7. Quality & Delivery Pipeline

Stage Tooling Gate
Format gofumpt must pass locally
Lint golangci-lint (govet, staticcheck, revive, etc.) No warnings
Test go test -race ./... ≥ 80% coverage
Build docker build for each service Image size < 100 MB
Acceptance End-to-end tests spinning real Postgres & hitting live TzKT API (skipped in short CI) All green
Commit history Conventional Commits + Semantic Versioning Manual discipline; commit hooks if time permits
Security golangci-lint (includes go vet); optional container image scan Informational only

make check runs the full quality gate locally.
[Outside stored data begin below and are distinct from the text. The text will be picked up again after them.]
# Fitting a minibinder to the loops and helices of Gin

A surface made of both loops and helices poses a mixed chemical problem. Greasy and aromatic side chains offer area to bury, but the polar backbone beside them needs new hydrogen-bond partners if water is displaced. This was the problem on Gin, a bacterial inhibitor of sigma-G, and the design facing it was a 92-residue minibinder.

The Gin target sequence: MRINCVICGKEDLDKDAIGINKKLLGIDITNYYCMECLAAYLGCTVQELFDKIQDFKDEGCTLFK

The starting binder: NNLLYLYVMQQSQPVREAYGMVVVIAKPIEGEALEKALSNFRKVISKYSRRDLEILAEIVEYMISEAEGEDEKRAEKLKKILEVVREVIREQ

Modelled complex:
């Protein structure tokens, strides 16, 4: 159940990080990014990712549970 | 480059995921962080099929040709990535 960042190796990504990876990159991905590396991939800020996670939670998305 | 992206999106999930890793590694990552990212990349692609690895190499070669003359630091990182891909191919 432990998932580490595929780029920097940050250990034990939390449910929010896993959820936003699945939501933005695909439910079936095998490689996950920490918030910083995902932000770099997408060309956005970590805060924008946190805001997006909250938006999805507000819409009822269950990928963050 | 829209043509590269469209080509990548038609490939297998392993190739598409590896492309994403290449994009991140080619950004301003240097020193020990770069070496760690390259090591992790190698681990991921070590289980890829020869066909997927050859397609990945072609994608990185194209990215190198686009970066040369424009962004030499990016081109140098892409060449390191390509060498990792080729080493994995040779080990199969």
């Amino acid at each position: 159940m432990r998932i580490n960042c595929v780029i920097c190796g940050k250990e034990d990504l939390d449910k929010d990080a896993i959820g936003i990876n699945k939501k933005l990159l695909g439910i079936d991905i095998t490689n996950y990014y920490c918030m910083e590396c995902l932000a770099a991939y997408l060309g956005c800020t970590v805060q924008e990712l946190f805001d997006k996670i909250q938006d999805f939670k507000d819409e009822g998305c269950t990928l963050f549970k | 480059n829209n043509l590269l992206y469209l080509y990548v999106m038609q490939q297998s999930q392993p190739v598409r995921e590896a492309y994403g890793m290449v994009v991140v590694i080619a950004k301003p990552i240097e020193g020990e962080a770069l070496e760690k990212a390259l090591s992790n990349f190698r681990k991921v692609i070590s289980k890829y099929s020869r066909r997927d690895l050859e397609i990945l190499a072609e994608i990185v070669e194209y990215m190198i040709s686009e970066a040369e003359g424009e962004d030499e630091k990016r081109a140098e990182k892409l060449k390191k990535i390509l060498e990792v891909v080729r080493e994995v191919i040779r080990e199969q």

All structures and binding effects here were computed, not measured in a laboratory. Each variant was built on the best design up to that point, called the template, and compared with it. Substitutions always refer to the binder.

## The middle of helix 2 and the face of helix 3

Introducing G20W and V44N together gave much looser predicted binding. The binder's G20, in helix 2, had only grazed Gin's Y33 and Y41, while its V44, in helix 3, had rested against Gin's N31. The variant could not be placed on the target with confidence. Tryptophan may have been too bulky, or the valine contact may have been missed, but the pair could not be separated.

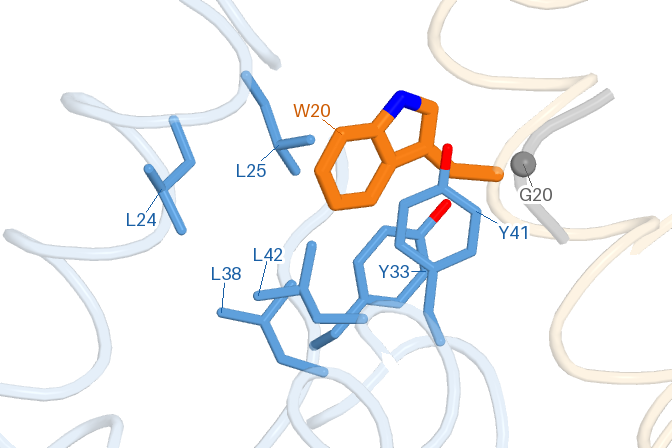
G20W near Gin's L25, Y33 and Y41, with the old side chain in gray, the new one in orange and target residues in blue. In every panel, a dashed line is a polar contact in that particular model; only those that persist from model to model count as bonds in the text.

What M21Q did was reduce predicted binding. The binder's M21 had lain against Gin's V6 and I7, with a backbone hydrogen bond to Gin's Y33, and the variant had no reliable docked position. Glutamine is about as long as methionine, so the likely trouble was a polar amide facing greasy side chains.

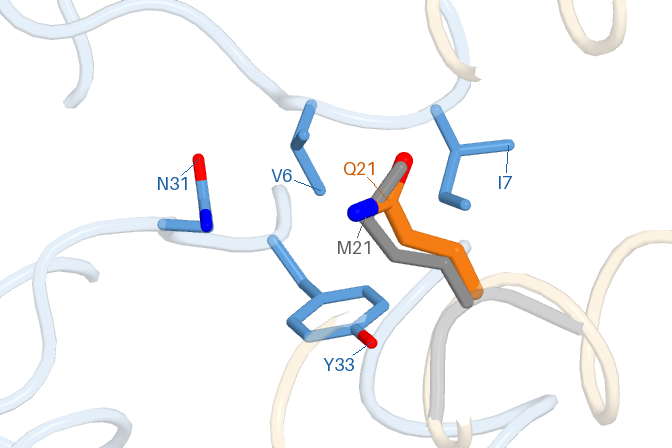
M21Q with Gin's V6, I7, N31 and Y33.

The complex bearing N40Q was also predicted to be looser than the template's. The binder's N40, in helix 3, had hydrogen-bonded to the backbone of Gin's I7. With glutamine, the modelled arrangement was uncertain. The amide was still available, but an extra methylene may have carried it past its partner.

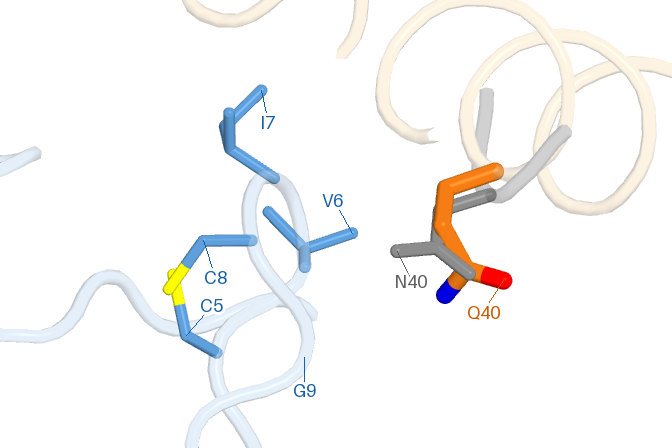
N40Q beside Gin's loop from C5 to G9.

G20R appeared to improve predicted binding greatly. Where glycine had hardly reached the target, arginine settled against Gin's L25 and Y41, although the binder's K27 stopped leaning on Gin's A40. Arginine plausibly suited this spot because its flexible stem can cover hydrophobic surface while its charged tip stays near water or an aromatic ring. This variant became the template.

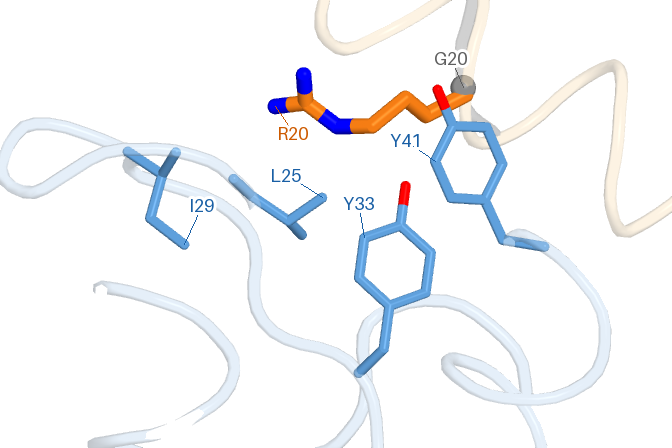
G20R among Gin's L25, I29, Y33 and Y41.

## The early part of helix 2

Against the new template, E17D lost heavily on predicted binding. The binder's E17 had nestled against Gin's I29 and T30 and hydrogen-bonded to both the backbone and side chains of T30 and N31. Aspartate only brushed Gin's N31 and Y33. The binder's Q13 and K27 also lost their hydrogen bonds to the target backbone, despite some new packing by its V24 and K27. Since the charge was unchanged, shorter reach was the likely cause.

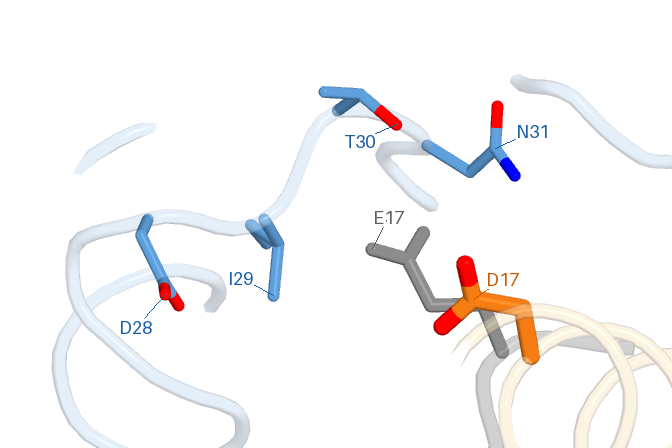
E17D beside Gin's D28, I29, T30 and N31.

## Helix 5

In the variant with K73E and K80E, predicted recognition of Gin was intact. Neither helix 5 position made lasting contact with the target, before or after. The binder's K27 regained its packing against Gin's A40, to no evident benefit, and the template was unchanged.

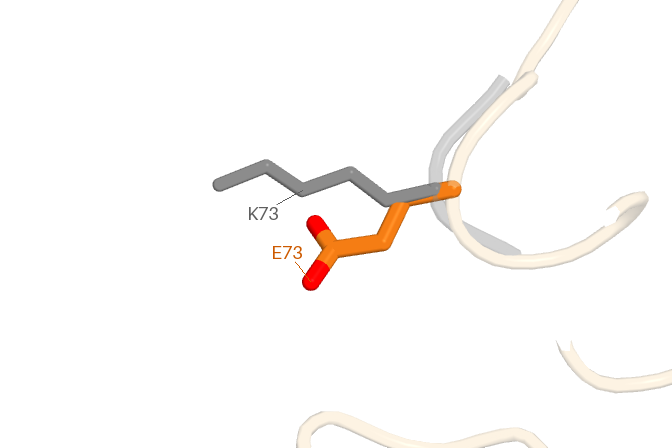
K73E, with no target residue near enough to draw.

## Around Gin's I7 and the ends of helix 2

Optional pre-commit hooks can run a faster subset before each commit.


8. Developer Experience

  • Single-command runmake run launches Postgres + all services.
  • Configuration via environment variables – adhering to the Twelve-Factor App principle; a .env file is provided for local convenience.
  • Acceptance-test-driven development (ATDD) – each slice of functionality begins with a high-level acceptance test, followed by short TDD cycles to drive the implementation details.
  • Rich documentation in README.md; change log and design rationale captured in DEVELOPMENT.md.

9. Initial Success Criteria

  1. After running make run, the default first page (/xtz/delegations?page=1) returns a non-empty JSON payload within a few minutes on a typical laptop (full historical back-fill can continue unobtrusively in the background).
  2. make test passes with race detector enabled.
  3. An automated local pipeline (format → lint → test → build images) runs green.

10. Assumptions & Risks

  • External API stability – The public TzKT endpoint remains reachable and its response schema does not change unexpectedly.
  • Rate limiting – Actual limits are unknown at design-time; the scraper will employ polite polling intervals and back-off on HTTP 429.
  • Network throughput – A slow connection may stretch the first full sync beyond “a few minutes”, but the API becomes useful early as data arrives incrementally.
  • Local resources – A modern developer laptop (at least ≈4-core CPU, 8GB RAM) — we’re not targeting a dusty Pentium 4 from 2005 😄.

11. Licence

This project is released under the MIT License.


12. Glossary

  • Delegation – Operation on Tezos where a token holder delegates staking rights.
  • TzKT – Public blockchain explorer & API for Tezos.
  • Mutez – Smallest Tezos currency unit (1 XTZ = 1 000 000 mutez).
  • CQRS – Command-Query Responsibility Segregation; separates write and read models.